Abstract 872P
Background
There is a paucity of population-based data regarding ipilimumab-induced gastrointestinal and hepatic immune-related adverse events (irAE) during cutaneous melanoma treatment. We examined the risk and predictors of gastrointestinal and hepatic irAE in a national cohort of patients diagnosed with cutaneous melanoma.
Methods
This retrospective study used Surveillance, Epidemiology and End Results - Medicare linked data of patients diagnosed with cutaneous melanoma between the years 2010 and 2015 treated with ipilimumab or other therapies. We excluded patients with preexisting gastrointestinal and hepatic conditions. Our endpoint was time to gastrointestinal and hepatic irAE after treatment. We used multivariable competing-risk analysis adjusted for death of any cause within one year of treatment as a competing event to estimate the risk of gastrointestinal and hepatic irAE. Then, we used a stepwise competing-risk model to assess the predictors of having at least one gastrointestinal and hepatic irAE among patients treated with ipilimumab. The covariates included were patient demographics, disease stage, prevalent autoimmune disease, history of hypertension, anticoagulant use, end-stage renal disease, steroid use, and Charlson Comorbidity Index.
Results
Overall, 620 out of 31,234 (2%) patients were treated with ipilimumab. Incidence rates of gastrointestinal and hepatic irAE among patients who received ipilimumab and controls were 32.3 and 4.0 per 1,000 person-years, respectively. Receiving ipilimumab was associated with an increased risk of gastrointestinal and hepatic irAE compared to controls (HR: 10.18, 95% CI: 8.11-12.78, p<.001). Other predictors of gastrointestinal and hepatic irAE are found in the table. Table: 872P
Significant predictors of gastrointestinal and hepatic immune-related adverse events
| Entire Cohort (n=31,234) | Ipilimumab Cohort (n=620) | |||||
| Covariant | Hazard Ratio † | 95 % Confidence Interval | p-value | Hazard Ratio ‡ | 95 % Confidence Interval | p-value |
| Ipilimumab | 10.18 | 8.11 – 12.78 | <.001 | NA | NA | NA |
| Year of Diagnosis | 0.88 | 0.84 – 0.91 | <.001 | - | - | - |
| Gender | 1.20 | 1.04 – 1.38 | =.011 | - | - | - |
| Charlson Comorbidity Index | 1.48 | 1.09 – 2.01 | =.011 | - | - | - |
| Autoimmune Disease | 1.53 | 1.25 – 1.88 | <.001 | 0.26 | 0.09 – 0.83 | =.023 |
| Hypertension | 1.53 | 1.28 – 1.83 | <.001 | - | - | - |
| Anticoagulant | 1.34 | 1.11 – 1.60 | =.002 | - | - | - |
- Not significant at 0.05 threshold † Competing risk model (Fine & Gray method) ‡ Stepwise competing risk model.
Conclusions
Patients treated with ipilimumab had higher risk of gastrointestinal and hepatic irAE than controls.Among patients who received ipilimumab, history of autoimmune disease was associated with lower risk of irAE.
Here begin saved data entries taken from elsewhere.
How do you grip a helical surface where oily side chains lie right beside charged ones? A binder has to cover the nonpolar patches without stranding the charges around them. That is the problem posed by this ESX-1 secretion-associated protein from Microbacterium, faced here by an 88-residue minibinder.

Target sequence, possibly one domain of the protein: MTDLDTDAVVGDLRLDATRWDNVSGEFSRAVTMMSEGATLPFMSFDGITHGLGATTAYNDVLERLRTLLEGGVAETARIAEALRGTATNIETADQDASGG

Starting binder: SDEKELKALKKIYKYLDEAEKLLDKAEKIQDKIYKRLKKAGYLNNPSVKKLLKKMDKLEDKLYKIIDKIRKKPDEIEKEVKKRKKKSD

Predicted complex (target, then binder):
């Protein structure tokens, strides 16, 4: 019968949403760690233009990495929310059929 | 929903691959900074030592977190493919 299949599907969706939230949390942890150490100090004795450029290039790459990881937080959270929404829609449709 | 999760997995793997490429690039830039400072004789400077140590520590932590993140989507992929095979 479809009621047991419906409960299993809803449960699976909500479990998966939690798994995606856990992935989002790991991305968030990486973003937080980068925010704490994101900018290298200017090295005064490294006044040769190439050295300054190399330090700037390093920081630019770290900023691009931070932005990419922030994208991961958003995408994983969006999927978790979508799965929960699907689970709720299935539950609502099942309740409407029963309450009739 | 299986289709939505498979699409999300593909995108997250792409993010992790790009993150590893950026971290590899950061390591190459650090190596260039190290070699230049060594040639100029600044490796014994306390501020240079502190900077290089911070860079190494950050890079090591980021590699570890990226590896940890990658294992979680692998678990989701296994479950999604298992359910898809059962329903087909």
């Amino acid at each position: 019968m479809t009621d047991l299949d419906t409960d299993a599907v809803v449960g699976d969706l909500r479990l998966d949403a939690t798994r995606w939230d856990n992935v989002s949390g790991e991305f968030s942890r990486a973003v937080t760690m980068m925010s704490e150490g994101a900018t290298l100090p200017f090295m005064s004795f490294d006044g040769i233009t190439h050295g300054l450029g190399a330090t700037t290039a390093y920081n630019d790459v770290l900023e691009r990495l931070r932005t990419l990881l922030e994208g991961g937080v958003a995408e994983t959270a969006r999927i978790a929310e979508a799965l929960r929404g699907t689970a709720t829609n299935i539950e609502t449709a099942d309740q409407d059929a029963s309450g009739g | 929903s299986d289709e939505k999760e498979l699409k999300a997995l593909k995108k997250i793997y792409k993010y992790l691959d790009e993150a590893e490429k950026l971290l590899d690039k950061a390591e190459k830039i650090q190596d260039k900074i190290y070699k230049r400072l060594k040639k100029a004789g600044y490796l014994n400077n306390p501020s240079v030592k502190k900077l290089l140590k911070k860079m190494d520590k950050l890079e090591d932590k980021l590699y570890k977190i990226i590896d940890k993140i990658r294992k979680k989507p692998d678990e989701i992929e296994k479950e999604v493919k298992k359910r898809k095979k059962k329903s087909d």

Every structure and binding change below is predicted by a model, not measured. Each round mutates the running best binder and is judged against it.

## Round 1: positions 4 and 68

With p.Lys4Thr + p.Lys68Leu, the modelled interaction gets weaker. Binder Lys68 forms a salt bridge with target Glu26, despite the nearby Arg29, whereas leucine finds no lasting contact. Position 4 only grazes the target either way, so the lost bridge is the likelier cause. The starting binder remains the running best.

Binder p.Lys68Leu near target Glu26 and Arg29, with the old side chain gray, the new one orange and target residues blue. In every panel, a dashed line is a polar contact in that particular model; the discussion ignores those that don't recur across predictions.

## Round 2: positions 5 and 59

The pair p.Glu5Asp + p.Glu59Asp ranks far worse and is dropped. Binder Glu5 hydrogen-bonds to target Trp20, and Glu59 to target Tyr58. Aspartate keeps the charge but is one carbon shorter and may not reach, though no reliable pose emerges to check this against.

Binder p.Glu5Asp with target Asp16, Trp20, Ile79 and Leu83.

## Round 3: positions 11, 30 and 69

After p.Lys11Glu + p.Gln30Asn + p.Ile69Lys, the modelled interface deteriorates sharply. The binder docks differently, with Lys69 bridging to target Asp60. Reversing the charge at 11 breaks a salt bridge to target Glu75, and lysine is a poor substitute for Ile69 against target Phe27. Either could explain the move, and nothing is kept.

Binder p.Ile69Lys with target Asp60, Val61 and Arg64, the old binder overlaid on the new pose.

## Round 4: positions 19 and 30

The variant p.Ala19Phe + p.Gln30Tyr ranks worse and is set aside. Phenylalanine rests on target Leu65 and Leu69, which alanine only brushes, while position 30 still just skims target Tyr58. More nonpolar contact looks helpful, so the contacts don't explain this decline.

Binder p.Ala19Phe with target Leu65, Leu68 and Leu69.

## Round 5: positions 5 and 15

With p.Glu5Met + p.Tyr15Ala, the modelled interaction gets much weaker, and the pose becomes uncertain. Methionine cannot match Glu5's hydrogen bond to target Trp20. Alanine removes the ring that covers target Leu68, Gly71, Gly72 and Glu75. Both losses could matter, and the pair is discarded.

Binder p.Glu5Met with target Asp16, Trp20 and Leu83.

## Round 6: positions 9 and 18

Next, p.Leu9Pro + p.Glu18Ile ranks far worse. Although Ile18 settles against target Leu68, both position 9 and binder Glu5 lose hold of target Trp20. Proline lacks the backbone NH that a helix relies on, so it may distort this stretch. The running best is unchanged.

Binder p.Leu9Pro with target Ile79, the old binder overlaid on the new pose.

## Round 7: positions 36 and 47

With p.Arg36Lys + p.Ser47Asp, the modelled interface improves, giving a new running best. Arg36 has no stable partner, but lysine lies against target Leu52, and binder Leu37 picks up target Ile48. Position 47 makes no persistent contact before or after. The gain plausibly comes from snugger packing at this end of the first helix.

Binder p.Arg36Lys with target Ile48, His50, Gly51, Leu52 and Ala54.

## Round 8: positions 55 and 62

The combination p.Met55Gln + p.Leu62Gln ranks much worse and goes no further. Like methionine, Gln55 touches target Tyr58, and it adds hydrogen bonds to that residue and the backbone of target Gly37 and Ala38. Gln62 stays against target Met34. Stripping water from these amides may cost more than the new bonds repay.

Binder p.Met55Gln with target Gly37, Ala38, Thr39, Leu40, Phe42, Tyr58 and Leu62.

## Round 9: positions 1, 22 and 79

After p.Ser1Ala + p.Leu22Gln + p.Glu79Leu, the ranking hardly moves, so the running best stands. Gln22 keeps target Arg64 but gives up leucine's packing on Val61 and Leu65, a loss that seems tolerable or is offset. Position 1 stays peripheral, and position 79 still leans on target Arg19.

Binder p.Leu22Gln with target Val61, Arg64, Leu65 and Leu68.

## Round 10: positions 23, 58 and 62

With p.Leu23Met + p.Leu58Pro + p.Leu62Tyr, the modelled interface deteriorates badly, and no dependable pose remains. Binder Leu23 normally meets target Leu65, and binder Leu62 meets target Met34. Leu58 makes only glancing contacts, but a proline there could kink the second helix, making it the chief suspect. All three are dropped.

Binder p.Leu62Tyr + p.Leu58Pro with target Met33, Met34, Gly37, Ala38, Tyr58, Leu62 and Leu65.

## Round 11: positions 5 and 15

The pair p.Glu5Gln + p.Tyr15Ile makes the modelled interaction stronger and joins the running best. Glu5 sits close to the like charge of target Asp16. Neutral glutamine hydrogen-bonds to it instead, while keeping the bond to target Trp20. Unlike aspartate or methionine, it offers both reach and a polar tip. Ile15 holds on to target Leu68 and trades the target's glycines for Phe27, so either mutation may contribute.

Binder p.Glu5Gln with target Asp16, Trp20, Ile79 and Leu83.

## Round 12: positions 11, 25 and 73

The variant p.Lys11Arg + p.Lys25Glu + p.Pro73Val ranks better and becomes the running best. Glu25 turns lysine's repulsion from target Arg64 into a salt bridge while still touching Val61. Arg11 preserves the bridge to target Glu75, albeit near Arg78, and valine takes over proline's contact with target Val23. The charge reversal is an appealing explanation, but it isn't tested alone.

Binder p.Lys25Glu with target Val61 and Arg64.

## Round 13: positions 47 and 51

Clinical trial identification
Editorial acknowledgement
Legal entity responsible for the study
Brigham And Women's Hospital.
Funding
Has not received any funding.
Disclosure
J. McNabb-Baltar: Financial Interests, Personal, Advisory Board: Nestle Health. M. Sun: Financial Interests, Personal and Institutional, Research Grant: Department of Defense , National Institute of Health , Bristol Myers Squibb , Fonds de recherche du Québec en Santé . A. Cole: Financial Interests, Personal and Institutional, Funding: American Cancer Society, Pfizer Global Medical Grants. Q. Trinh: Financial Interests, Personal, Other: Astellas, Bayer , Janssen ; Financial Interests, Personal and Institutional, Funding: American Cancer Society, Defense Health Agency, Pfizer Global Medical Grants. All other authors have declared no conflicts of interest.